Мое обращение и жизнь на св. Афонской горе
Однажды на Афоне я разговаривал с отцом Иеронимом о тех неожиданных внутренних переменах, которые я в себе ощущал по мере того, как вникал все больше и больше в учение Православной Церкви. Эти перемены и новые ощущения удивляли и радовали меня. Разговаривая так, я дошел до мысли, что было бы полезно поделиться когда-нибудь с другими этой историей моего «внутреннего перерождения». Отец Иероним согласился, но прибавил: «При жизни вашей печатать это не годится. Но оставить после себя рассказ о вашем обращении – это очень хорошо. Многие могут получить пользу, а вам уже тогда не может быть от этого никакого душевредительства». Потом он, весело и добродушно улыбаясь (что с ним случалось редко), прибавил: «Вот, скажут, однако, на Афоне какие иезуиты: доктора, да еще и литератора нынешнего обратили».
Это о действительной, автобиографической моей исповеди. Но, с другой стороны, он же находил, что можно написать и роман в строго православном духе, в котором главный герой будет испытывать в существенных чертах те же самые духовные превращения, которые испытывал я. Роман такого рода он благословлял напечатать при жизни моей, потому что многое во внешних условиях жизни было бы изменено и не было бы ясно: я ли это или не я. Мысль эта пришла мне самому, а не ему, но он ее охотно одобрил, находя, что и эта форма, как весьма популярная и занимательная, может принести пользу, как своего рода проповедь.

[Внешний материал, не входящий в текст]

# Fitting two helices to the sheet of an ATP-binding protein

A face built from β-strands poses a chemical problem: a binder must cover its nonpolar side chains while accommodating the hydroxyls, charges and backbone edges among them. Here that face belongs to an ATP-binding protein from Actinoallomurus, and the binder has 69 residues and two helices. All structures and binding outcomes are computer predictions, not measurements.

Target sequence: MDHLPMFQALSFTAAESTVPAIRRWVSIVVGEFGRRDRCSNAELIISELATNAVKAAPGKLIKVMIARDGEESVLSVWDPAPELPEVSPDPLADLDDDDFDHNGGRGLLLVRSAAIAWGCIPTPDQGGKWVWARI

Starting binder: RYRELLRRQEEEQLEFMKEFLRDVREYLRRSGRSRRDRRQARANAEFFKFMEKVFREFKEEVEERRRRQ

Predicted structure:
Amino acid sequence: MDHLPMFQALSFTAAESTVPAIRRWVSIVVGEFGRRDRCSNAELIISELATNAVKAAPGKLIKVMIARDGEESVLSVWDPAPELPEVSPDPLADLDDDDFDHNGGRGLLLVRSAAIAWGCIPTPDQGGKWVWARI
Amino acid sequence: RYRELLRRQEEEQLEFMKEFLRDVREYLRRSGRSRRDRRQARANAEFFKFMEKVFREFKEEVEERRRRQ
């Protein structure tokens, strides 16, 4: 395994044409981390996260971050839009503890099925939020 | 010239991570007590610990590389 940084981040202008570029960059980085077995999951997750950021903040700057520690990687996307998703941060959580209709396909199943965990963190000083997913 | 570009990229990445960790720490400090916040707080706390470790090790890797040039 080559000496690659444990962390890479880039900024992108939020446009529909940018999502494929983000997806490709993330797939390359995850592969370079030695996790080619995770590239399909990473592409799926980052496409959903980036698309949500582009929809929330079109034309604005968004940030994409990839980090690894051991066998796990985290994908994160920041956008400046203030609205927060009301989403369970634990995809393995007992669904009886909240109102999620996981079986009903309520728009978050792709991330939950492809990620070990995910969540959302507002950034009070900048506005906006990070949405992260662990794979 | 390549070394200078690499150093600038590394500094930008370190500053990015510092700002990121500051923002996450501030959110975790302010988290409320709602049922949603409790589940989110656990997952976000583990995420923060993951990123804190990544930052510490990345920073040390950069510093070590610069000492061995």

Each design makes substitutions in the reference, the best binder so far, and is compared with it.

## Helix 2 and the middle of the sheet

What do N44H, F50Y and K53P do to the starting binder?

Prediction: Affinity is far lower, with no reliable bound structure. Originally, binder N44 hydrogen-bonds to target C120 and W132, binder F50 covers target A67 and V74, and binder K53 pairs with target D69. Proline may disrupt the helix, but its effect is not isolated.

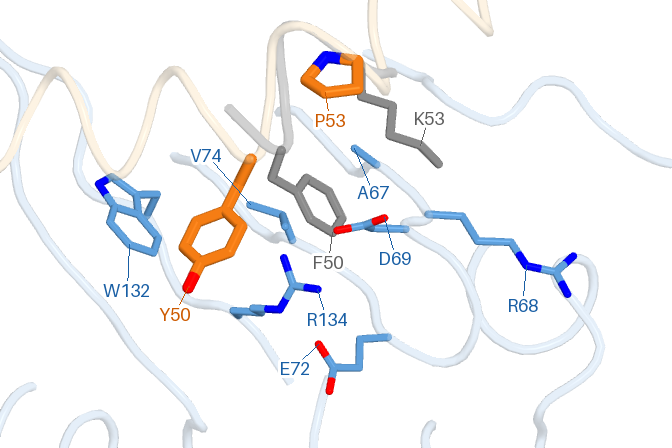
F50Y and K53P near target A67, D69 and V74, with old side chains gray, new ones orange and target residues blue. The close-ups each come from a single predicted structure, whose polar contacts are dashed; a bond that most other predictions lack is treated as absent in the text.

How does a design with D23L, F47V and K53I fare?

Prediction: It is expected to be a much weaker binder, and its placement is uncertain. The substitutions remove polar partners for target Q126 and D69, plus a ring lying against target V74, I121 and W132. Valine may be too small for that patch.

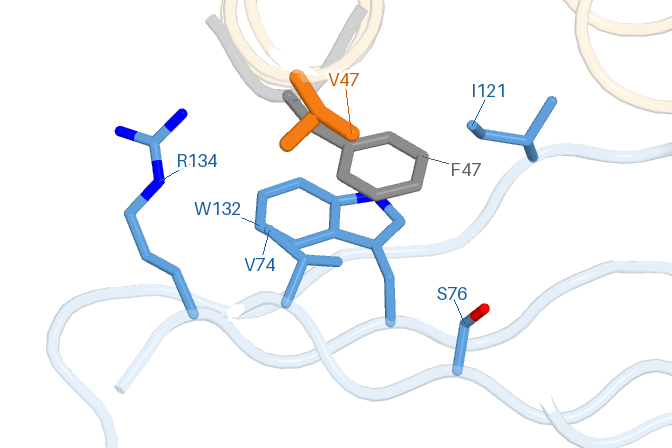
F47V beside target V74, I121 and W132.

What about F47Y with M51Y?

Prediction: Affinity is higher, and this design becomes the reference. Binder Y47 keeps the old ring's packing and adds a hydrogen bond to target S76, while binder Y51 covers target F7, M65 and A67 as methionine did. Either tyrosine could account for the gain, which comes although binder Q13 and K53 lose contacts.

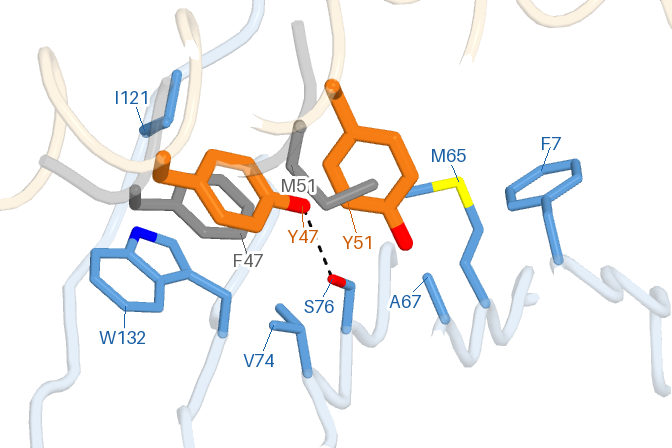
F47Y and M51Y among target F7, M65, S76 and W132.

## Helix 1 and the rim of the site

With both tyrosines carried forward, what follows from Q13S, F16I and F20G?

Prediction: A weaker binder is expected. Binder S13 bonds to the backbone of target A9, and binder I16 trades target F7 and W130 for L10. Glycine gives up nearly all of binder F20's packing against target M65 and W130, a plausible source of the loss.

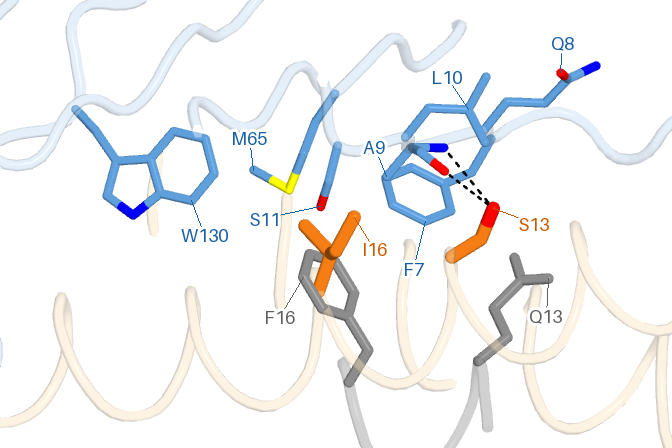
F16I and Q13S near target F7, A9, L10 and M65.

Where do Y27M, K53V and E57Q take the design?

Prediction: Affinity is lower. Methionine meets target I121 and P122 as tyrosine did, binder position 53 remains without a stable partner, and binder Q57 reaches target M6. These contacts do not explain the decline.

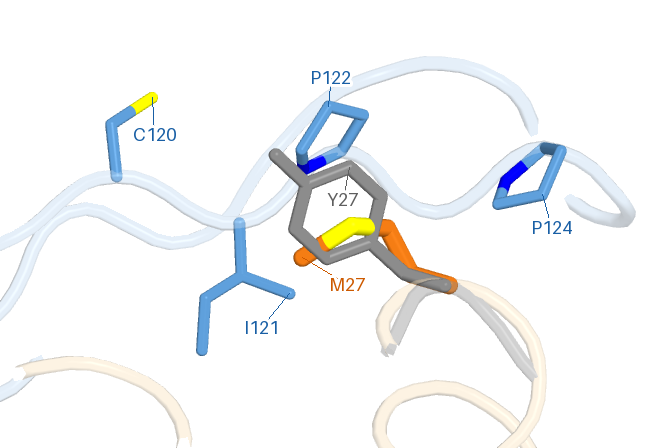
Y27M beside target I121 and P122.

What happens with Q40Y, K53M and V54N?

Эти беседы мои с великим Афонским старцем происходили в 72 или в 71 году. С тех пор в течение восемнадцати лет я постоянно думал об этом художественно-православном труде, восхищался теми богатыми сюжетами, которые создавало мое воображение, надеялся на большой успех и (не скрою) даже выгоды. Радостно мечтал о том, как могут повториться у других людей те самые глубочайшие чувства, которые волновали меня, и какая будет от этого им польза и духовная, и национальная, и эстетическая. Все это я думал в течение 18 лет; думал часто; думал страстно даже иногда; думал, не сделал. Я ли сам виноват, обстоятельства ли (по воле Божией) помешали, не знаю. Искушение ли это было или «смотрение Господне», не могу решить. Мне приятнее, конечно, думать, что это было «смотрение», двояко приятнее: во-первых, потому что это меня несколько оправдывает в моих собственных глазах («Богу не угодно было»; «обстоятельства, видимо, помешали»); приятно думать, что хоть в этом не согрешил перед Богом и перед людьми. И еще приятно не по эгоистическому только чувству, но и по той «любви» к людям, о которой я никогда не проповедовал пером, предоставляя это стольким другим, но искренним и горячим движениям которой я, кажется, никогда не был чужд. Близкие мои знают это.

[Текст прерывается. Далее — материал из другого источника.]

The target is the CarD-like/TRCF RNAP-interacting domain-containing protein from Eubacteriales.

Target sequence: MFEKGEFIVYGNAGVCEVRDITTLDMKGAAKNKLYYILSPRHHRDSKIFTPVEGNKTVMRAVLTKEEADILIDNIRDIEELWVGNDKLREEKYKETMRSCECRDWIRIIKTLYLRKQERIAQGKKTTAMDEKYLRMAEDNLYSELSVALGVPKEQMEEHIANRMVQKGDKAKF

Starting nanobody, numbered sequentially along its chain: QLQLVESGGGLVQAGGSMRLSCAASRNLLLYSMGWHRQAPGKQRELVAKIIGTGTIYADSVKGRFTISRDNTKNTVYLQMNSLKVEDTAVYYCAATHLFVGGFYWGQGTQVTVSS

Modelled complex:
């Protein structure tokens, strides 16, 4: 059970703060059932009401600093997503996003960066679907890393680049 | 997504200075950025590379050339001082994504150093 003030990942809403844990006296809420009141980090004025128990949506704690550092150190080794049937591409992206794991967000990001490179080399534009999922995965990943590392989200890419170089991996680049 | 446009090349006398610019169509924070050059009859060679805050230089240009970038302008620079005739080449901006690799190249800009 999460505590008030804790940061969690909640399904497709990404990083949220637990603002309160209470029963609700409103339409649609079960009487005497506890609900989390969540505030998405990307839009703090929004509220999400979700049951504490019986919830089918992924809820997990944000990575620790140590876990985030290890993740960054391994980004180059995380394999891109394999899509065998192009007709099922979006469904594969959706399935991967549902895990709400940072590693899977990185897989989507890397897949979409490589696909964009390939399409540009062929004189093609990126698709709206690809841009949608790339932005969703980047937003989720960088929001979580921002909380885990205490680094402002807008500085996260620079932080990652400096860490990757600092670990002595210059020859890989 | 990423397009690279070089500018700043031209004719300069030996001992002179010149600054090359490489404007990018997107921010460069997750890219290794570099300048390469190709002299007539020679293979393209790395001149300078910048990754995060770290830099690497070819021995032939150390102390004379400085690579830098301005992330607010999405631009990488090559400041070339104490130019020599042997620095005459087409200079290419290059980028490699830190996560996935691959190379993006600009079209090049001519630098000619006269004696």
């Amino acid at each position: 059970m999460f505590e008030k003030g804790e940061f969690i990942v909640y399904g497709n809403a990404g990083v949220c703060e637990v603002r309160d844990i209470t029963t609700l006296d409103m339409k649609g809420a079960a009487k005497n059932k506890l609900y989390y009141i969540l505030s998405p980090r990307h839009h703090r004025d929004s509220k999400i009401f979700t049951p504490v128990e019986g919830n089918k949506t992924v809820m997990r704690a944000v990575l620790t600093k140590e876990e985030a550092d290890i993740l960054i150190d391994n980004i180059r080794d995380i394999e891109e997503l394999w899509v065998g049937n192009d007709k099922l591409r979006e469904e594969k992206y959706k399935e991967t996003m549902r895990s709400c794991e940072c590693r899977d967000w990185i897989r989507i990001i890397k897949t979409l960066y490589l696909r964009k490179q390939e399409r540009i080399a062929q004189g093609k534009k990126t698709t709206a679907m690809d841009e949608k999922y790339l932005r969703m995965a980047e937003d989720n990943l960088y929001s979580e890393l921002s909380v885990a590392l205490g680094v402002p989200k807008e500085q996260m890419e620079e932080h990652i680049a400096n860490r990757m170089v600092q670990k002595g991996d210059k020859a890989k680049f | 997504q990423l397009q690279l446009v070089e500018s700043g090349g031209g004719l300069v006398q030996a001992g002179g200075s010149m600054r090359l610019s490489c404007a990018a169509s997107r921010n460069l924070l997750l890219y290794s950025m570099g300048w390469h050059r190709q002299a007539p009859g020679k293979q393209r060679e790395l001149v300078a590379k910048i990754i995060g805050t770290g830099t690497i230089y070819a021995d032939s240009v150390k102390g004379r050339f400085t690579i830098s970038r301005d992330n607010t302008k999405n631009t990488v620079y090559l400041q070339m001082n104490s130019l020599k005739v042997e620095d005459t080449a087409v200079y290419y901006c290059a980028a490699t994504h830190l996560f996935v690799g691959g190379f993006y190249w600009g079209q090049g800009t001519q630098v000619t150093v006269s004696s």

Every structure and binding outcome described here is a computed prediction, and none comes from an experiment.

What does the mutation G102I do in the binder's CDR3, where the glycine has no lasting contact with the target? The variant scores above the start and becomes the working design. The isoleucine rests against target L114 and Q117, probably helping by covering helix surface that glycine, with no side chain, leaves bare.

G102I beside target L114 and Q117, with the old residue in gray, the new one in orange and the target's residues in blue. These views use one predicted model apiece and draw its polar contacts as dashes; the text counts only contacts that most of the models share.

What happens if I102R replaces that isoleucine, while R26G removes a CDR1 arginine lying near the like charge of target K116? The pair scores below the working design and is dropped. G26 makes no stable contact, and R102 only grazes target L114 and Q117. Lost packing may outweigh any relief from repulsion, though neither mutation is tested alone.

В чем же любовь? Хочется, чтоб и многие другие образованные люди уверовали, читая о том, как я из эстетика-пантеиста, весьма вдобавок развращенного, сладострастного донельзя, до утонченности, стал верующим христианином, и какую я, грешный, пережил после этого долголетнюю и жесточайшую борьбу, пока Господь не успокоил мою душу и не охладил мою истинно сатанинскую когда-то фантазию.
И победа духовного (мистического) рассуждения и чувства над рассуждением рациональным, к которому приучили меня и дух века, и в особенности медицинское воспитание, и мое пристрастие смолоду к естественным наукам, эта победа тоже стоит внимания.